Aim of the exercise | With the line containing "Mutating a minibinder" as the start and the line containing "Here is the" as the end, transcribe that span of the entries below exactly, including both.

Collected data entries |
=== Section Start ===

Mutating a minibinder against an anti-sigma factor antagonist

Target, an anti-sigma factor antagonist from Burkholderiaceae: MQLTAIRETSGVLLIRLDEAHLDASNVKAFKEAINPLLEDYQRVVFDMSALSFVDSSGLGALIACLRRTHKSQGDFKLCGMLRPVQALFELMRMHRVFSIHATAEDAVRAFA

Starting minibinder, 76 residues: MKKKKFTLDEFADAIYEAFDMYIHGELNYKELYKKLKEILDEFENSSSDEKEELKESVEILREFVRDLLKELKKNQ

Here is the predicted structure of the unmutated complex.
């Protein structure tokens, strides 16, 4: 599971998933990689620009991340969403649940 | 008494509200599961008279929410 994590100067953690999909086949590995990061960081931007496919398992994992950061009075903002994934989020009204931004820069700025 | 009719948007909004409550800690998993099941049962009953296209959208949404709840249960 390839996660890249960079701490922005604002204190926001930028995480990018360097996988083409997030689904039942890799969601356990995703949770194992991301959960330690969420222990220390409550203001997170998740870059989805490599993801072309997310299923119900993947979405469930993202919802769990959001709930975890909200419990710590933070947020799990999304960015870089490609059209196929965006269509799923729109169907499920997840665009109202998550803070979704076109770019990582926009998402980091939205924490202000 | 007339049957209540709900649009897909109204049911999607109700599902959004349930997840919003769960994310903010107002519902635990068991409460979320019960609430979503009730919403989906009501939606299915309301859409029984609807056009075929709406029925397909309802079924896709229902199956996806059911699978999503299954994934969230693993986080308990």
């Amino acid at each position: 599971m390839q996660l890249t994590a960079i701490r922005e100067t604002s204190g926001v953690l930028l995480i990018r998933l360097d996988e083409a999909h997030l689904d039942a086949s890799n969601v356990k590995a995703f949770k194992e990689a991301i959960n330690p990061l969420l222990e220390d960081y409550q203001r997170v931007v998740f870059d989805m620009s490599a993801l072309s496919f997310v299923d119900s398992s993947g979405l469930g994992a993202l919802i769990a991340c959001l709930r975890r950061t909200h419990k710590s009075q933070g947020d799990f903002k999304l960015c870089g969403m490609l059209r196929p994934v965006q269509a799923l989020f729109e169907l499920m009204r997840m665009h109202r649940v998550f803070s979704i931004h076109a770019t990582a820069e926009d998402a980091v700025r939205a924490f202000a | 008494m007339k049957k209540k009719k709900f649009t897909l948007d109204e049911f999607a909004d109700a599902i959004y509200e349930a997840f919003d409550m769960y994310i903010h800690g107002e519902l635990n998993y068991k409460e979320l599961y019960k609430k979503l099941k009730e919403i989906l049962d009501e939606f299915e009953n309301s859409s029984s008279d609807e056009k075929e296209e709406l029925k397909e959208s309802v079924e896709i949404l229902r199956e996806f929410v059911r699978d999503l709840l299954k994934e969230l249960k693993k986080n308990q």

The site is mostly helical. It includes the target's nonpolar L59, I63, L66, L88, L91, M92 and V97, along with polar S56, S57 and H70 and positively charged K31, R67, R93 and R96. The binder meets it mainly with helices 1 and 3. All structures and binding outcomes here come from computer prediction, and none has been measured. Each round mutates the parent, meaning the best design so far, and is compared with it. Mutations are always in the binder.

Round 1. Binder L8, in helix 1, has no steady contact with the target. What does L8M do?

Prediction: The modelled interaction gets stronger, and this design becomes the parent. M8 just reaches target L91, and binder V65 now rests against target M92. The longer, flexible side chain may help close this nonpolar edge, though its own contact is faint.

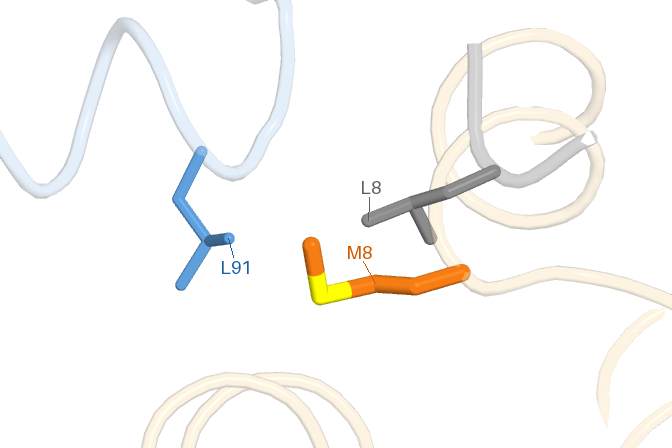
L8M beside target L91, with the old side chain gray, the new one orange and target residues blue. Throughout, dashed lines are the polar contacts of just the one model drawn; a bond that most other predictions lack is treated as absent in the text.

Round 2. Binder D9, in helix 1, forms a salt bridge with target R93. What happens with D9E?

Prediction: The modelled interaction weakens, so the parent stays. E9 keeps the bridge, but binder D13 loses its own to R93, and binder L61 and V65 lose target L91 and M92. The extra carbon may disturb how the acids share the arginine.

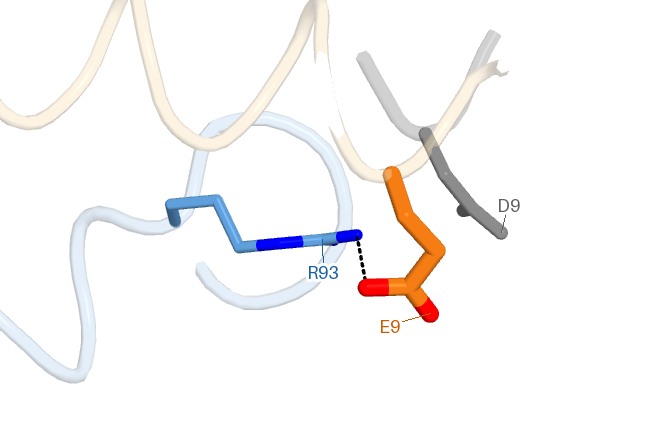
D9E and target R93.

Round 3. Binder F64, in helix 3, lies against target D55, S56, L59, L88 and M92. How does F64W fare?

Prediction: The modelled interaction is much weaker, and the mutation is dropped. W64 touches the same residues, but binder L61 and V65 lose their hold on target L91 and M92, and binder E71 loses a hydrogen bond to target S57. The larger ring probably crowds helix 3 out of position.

=== Section End ===
=== Section Start ===

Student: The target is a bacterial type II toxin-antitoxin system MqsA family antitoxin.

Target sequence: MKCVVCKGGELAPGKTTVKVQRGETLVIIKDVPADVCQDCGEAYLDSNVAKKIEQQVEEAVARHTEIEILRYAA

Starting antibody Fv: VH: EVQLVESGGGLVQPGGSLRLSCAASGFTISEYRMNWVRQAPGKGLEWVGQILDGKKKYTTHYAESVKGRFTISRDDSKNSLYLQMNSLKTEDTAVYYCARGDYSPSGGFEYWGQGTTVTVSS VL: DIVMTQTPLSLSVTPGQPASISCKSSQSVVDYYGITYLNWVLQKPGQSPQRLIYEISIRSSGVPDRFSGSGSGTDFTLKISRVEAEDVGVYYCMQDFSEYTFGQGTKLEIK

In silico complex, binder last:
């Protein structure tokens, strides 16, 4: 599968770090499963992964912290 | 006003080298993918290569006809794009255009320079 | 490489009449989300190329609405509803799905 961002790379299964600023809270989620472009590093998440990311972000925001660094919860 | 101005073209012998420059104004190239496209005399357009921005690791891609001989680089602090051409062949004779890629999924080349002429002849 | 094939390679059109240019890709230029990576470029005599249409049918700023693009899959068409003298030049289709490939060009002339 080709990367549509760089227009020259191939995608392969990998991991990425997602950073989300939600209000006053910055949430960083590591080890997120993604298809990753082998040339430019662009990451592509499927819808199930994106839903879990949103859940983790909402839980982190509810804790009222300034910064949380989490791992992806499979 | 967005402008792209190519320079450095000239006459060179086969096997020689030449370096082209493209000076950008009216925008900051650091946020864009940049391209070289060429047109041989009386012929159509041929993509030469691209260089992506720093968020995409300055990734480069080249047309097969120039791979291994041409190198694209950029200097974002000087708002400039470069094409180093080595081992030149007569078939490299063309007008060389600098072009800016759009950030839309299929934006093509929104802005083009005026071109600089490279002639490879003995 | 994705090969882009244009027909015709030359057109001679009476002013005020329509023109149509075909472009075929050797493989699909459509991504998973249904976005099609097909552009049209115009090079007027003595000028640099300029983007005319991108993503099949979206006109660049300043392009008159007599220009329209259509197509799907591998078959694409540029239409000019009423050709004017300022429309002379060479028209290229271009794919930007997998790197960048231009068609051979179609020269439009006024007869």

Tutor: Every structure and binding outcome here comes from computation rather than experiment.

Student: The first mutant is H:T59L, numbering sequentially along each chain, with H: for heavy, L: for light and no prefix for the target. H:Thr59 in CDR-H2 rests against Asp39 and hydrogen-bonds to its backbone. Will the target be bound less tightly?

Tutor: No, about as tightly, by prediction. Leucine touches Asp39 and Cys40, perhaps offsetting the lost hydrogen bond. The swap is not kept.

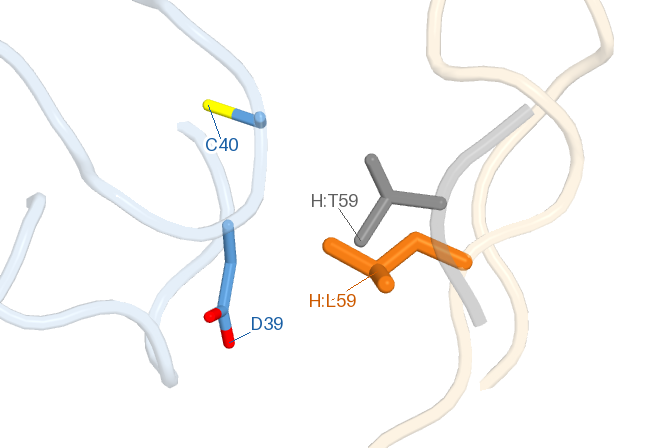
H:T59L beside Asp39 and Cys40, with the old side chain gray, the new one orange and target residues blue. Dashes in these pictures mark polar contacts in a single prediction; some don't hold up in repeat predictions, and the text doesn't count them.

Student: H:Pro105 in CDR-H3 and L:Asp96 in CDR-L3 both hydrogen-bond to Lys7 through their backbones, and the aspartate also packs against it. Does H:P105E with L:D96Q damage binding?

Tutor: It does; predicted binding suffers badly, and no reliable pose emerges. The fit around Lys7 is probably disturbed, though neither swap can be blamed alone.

=== Section End ===

Exercise answer |
Mutating a minibinder against an anti-sigma factor antagonist

Target, an anti-sigma factor antagonist from Burkholderiaceae: MQLTAIRETSGVLLIRLDEAHLDASNVKAFKEAINPLLEDYQRVVFDMSALSFVDSSGLGALIACLRRTHKSQGDFKLCGMLRPVQALFELMRMHRVFSIHATAEDAVRAFA

Starting minibinder, 76 residues: MKKKKFTLDEFADAIYEAFDMYIHGELNYKELYKKLKEILDEFENSSSDEKEELKESVEILREFVRDLLKELKKNQ

Here is the predicted structure of the unmutated complex.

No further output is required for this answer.